What Causes Divorce?

Why do couples that once married out of love for one another divorce? Although arguments, finances and in-laws are often cited as reasons, the real cause is more likely to be.

  • Unrealistic expectations: Expecting your spouse to supply the kind of unconditional love and support you wanted from your parents is unrealistic and leads to disappointment.
  • Miscommunication: Differing communication styles are often at the root of marital problems: he shows his feelings with actions, she speaks her feelings; he says things once, she repeats things for emphasis.
  • Fighting dirty: Couples who attack each other rather than the issue when they fight, often divorce bitterly due to “irreconcilable differences.”
  • Romantic illusions: Ignoring the faults of a potential mate leads us to marry our own romantic creation rather than a real person.
  • Parental marriage patterns: Although we may want a very different marriage than our parents had, we often unconsciously follow their example and choose a mate with whom we can duplicate their relationship.
  • Power struggles: Adolescent fights with parents for independence and control are often repeated in marriage — usually with the same result.
  • Lack of other option: Having tried everything else to improve their marriage, unhappy couples may erroneously conclude that divorce is the only option left.

Marriage Counseling or Divorce Therapy?

Most couples wait too long to seek help with their marital problems. Unfortunately, they think of therapy as a last-ditch effort to save their marriage rather than as first-aid, and wait until their problems are almost unbearable before they seek professional help. The longer a couple has spent building a wall between them, the harder it is to tear down; the earlier they come for counseling, the more effective it can be.
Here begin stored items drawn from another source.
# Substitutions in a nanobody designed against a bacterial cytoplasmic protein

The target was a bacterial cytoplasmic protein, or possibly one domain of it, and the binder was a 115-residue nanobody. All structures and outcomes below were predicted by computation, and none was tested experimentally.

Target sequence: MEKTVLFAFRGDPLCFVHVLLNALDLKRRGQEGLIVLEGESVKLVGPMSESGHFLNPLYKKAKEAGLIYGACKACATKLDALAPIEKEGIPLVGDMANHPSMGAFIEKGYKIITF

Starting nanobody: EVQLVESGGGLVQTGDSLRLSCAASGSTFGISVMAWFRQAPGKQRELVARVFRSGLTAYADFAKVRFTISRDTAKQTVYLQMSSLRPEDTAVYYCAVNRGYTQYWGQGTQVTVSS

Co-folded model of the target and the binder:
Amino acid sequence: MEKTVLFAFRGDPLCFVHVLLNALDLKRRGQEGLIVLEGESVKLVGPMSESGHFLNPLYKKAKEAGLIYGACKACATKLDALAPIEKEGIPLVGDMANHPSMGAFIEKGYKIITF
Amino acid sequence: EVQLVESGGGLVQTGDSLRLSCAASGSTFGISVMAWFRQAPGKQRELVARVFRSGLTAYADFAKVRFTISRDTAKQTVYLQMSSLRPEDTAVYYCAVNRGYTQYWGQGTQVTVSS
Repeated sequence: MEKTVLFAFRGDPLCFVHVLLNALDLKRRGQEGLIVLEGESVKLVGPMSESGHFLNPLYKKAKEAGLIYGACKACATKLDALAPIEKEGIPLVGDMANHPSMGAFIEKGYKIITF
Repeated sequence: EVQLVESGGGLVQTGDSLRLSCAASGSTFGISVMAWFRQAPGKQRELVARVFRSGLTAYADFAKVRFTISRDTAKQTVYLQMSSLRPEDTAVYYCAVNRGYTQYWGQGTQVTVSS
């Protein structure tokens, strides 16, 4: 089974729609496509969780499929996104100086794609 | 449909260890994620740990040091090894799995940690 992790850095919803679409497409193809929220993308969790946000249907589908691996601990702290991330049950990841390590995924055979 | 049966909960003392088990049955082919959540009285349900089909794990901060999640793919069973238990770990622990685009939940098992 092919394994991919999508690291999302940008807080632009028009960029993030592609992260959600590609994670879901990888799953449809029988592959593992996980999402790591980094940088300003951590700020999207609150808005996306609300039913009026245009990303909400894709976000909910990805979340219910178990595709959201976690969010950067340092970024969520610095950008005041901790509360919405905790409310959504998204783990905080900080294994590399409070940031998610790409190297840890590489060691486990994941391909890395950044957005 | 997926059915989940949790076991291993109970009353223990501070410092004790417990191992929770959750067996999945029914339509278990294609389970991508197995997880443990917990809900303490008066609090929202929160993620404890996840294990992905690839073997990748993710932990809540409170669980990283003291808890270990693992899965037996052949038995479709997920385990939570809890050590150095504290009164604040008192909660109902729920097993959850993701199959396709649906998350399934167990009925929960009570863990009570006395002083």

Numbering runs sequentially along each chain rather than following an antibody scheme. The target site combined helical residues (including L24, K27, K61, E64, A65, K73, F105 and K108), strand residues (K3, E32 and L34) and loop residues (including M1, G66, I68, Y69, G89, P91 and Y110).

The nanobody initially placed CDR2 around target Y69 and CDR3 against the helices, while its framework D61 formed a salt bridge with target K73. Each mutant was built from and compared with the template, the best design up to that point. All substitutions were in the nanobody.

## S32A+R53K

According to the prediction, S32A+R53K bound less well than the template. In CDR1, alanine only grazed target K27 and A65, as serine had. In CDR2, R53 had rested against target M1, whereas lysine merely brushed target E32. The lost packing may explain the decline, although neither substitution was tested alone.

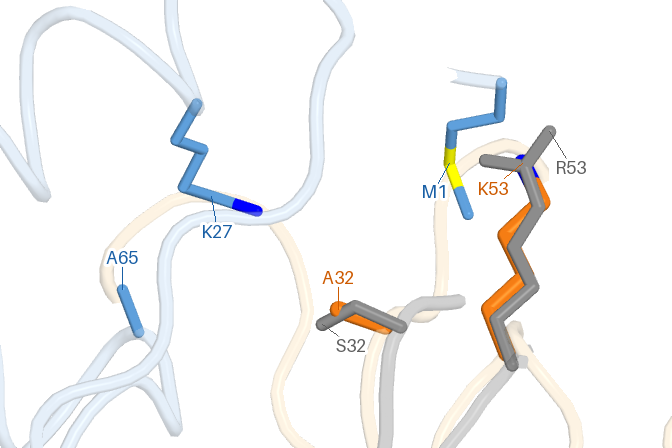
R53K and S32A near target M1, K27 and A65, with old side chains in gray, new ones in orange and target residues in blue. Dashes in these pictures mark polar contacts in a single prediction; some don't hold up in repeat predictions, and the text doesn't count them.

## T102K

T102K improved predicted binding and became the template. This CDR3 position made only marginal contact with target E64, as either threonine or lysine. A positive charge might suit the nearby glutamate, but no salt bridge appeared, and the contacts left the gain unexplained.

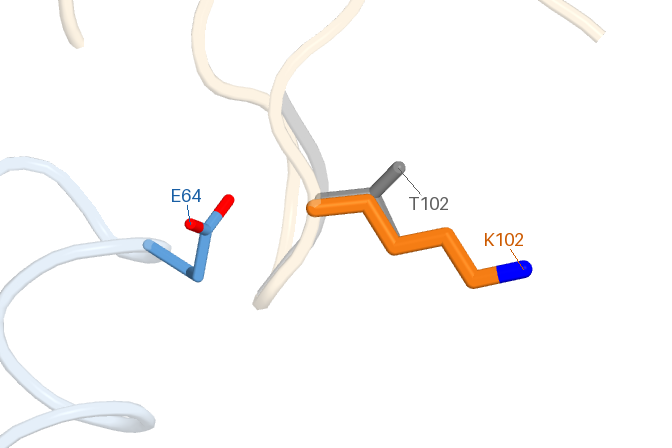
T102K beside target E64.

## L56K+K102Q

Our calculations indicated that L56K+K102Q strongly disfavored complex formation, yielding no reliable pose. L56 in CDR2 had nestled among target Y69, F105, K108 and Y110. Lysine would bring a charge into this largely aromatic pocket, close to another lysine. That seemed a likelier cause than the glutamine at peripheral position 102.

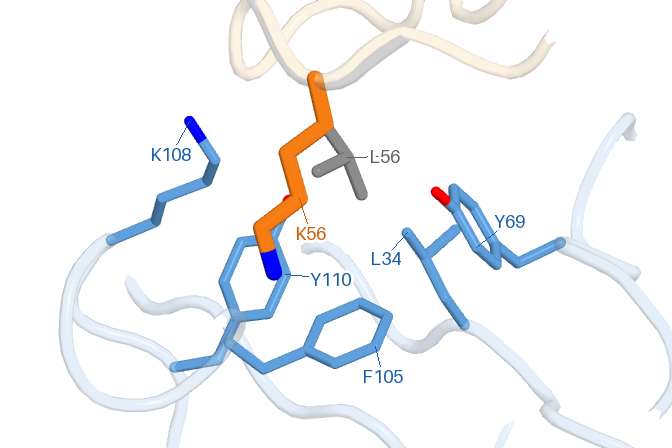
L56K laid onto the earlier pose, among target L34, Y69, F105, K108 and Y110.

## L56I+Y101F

The first step in counseling is often to help couples decide whether they want marriage counseling or divorce therapy.

Marraige Counseling

The goal of marriage counseling is to help them resolve their problems by developing better communication and relationship skills to strengthen the marriage.

Marriage counseling can…

  • Determine the real source of your problems.  Your spouse , who seems to be causing your bad feelings, may be only an actor in the drama of your life, playing a part scripted by childhood interactions.  Although your hurt or anger is now focused on your spouse, the intensity of your feelings comes from painful childhood experiences.
  • Clarify your values, goals, and priorities, and help you understand and respect your partner’s as well.
  • Explore alternatives to divorce, such as temporary separation, negotiation of what’s acceptable in the relationship and compromise on major points of conflict.
  • Help you understand the part each of you plays in the marital difficulty.  It’s natural to focus on your partner’s feelings when there are problems, but if the marriage is to improve, you must also admit your own role in the conflict.

Divorce Therapy

The goal of divorce therapy is to help couples disengage from the marriage with minimal pain to themselves and their children.

Divorce therapy can…

  • help you accept and adjust to the shock of an unwanted divorce if you didn’t initiate it.
  • help you survive emotionally.  Divorce can be an emotional roller-coaster; your moods may swing rapidly between excitement about the new world that divorce brings, and fear of the same thing! It’s natural to wish you could eliminate the “down” times altogether, but post-divorce depression is like a fever when you’re sick – it’s to be expected as a normal part of the emotional healing process.
  • help parents put aside their animosity toward one another to maintain a good co-parenting relationship.  Divorce therapy aims to help clients raise their children without emotional and legal guerilla warfare in which the children become weapons.

Divorce therapy cannot…

  • persuade a spouse decided on divorce to return to the marriage;
  • force couples to give up long-held resentments if they don’t really want to; or
  • side with one partner in punishing the other.